> _Try it_
Extract all lines that hold "binding" from the records below.

○ ○ ○ ○ ○ ○ ○

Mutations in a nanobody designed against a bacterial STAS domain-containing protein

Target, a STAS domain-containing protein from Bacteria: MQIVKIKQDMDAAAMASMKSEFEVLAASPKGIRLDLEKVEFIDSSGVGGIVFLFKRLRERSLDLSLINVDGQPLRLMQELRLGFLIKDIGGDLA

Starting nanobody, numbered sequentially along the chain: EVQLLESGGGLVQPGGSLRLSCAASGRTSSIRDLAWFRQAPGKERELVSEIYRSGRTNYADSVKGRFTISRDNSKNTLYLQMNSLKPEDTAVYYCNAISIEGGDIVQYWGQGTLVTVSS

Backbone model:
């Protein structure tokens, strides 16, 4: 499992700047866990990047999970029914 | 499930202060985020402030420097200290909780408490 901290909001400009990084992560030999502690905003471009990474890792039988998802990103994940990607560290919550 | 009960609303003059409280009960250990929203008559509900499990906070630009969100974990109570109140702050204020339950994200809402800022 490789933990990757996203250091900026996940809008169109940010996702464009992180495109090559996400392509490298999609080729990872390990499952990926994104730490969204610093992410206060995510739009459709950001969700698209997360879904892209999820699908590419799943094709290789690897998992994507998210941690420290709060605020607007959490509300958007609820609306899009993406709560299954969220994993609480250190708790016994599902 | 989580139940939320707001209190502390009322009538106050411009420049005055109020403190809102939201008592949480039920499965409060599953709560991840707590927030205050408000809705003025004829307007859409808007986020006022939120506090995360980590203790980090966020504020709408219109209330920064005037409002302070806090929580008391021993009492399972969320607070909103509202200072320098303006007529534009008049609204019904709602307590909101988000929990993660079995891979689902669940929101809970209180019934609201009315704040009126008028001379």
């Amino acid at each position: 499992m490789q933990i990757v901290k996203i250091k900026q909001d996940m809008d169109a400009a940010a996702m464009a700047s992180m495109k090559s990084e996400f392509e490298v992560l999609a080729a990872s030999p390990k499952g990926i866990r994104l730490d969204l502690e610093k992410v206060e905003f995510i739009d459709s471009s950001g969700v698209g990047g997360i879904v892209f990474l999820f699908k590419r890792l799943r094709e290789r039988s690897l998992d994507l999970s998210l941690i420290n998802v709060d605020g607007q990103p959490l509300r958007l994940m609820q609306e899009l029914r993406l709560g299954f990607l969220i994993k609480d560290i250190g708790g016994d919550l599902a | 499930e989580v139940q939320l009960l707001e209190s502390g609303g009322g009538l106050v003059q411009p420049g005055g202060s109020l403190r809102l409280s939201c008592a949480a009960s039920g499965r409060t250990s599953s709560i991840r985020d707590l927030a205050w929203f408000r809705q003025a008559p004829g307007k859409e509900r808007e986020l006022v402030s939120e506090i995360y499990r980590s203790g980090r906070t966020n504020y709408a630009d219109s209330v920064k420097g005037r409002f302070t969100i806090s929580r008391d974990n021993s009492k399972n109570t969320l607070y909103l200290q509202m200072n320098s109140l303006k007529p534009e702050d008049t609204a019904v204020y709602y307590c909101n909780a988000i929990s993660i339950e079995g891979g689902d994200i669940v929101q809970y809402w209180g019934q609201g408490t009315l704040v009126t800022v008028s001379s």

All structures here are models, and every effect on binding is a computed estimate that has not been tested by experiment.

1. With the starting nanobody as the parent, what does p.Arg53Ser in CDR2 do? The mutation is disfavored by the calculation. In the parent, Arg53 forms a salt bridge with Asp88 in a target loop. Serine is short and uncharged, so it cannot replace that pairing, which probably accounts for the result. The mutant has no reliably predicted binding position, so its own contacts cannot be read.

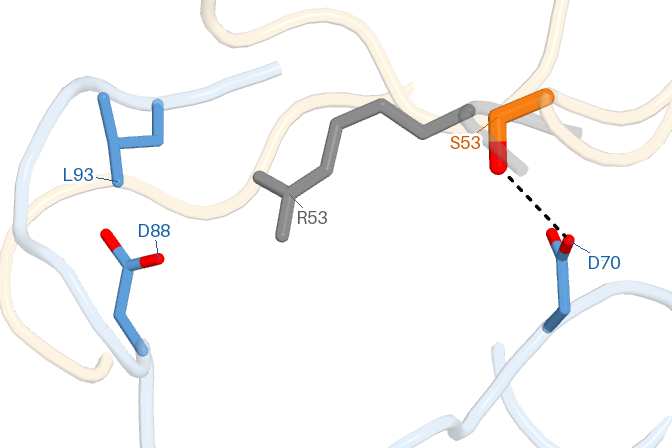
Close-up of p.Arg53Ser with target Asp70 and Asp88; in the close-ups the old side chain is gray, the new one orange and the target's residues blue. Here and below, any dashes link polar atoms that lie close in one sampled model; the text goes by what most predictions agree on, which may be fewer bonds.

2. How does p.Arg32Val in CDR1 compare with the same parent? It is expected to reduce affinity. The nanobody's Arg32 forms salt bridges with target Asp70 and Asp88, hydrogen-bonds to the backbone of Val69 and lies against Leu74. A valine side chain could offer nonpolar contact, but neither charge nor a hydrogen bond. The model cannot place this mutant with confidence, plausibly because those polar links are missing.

○ ○ ○ ○ ○ ○ ○

> _Response to the task_
All structures here are models, and every effect on binding is a computed estimate that has not been tested by experiment.
1. With the starting nanobody as the parent, what does p.Arg53Ser in CDR2 do? The mutation is disfavored by the calculation. In the parent, Arg53 forms a salt bridge with Asp88 in a target loop. Serine is short and uncharged, so it cannot replace that pairing, which probably accounts for the result. The mutant has no reliably predicted binding position, so its own contacts cannot be read.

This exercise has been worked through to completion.